You can't use terminology or specific lines of text (or specific tables or the like) out of the SRD unless you adhere to the Open Game License. If you rewrite all your work to avoid that and to avoid copyright infringement, then it's likely people will not be able to understand whatever it is you had written, and it will have been a pointless effort to put the material out there.

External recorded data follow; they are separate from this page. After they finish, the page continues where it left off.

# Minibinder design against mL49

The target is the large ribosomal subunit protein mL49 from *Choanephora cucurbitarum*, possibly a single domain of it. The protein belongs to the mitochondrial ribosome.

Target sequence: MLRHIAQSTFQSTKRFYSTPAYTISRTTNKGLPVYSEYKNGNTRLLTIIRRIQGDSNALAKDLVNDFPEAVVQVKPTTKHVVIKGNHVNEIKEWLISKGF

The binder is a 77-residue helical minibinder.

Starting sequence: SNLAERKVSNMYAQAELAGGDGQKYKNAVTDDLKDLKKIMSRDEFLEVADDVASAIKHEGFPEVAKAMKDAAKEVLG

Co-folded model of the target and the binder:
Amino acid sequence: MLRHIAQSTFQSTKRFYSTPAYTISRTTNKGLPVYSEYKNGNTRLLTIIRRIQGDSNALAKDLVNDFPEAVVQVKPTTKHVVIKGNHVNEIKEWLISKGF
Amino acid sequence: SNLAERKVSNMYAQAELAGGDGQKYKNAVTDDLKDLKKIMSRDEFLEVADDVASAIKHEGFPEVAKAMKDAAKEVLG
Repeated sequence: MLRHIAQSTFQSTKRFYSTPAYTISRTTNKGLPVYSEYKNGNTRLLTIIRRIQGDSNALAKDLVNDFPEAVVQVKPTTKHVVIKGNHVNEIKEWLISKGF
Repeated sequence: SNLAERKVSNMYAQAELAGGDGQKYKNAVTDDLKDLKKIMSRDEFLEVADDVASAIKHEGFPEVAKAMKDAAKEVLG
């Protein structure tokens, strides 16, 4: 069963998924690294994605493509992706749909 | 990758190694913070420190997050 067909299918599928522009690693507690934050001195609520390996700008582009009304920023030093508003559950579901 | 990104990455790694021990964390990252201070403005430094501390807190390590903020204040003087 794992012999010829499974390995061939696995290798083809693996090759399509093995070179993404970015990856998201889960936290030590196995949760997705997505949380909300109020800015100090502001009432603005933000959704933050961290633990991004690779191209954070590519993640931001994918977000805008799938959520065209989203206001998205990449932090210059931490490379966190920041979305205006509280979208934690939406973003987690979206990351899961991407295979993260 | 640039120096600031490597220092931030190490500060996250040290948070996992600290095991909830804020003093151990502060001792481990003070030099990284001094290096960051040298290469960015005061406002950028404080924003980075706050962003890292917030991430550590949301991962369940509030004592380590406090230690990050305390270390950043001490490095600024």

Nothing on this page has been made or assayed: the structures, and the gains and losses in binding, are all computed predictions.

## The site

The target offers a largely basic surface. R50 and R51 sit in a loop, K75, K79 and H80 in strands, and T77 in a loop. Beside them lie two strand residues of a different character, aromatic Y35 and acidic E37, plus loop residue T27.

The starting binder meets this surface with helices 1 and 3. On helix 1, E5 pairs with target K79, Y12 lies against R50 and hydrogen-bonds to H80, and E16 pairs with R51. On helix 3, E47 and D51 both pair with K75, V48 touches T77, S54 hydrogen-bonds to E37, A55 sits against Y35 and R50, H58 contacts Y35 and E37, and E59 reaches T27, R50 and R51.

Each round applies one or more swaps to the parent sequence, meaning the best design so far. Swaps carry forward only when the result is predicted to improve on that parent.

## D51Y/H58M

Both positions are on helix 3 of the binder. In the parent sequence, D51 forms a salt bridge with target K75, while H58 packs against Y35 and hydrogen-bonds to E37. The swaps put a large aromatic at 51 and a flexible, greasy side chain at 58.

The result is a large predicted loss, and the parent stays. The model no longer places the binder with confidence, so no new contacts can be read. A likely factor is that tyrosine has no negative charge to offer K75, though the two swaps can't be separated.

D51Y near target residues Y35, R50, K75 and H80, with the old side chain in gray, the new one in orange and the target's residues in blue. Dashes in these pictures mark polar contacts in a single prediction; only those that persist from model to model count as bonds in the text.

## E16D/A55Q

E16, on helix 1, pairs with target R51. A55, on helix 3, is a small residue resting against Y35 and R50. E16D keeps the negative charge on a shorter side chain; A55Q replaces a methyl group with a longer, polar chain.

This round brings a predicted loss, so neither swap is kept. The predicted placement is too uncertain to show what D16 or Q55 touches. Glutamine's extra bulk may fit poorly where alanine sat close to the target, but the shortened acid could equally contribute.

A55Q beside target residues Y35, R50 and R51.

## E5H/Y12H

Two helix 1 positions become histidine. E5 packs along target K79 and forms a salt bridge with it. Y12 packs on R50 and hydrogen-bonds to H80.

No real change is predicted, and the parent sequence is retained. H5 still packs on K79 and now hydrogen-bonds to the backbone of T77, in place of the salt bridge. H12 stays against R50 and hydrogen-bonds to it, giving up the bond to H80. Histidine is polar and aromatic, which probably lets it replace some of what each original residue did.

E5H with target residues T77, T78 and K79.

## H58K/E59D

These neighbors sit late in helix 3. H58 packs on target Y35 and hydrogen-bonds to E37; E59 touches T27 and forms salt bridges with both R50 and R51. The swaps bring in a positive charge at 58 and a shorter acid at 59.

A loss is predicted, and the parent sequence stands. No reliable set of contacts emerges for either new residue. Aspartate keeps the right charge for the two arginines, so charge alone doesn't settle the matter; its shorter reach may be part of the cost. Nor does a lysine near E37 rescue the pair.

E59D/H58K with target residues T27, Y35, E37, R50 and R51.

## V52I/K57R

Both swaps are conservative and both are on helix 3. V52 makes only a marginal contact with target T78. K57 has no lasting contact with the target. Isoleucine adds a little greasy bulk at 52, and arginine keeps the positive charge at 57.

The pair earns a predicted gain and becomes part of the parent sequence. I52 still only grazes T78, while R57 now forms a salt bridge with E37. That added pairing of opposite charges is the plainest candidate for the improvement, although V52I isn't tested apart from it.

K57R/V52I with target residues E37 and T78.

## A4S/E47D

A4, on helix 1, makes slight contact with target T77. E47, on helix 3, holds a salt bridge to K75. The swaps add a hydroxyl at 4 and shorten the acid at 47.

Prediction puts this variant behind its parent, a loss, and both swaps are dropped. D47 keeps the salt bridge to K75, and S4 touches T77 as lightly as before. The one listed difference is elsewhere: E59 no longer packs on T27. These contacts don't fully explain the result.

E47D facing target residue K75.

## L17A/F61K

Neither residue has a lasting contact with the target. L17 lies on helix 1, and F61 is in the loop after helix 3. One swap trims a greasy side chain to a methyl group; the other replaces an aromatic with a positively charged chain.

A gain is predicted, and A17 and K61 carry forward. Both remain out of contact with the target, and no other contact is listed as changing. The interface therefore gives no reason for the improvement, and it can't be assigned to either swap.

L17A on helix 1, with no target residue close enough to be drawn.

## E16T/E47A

The game mechanics can't be copyrighted, but the actual text describing how they work, and the names for those mechanics, are copyright material (and the D&D name itself is trademarked, which is why other products these days don't say they're compatible with Dungeons & Dragons, they instead use a substitute like 'the third edition of the world's most popular roleplaying game'). You would have to go to some significant lengths to write everything in different terms and using differently-formatted tables, if you were going to avoid copyright infringement while also avoiding the OGL for some odd reason.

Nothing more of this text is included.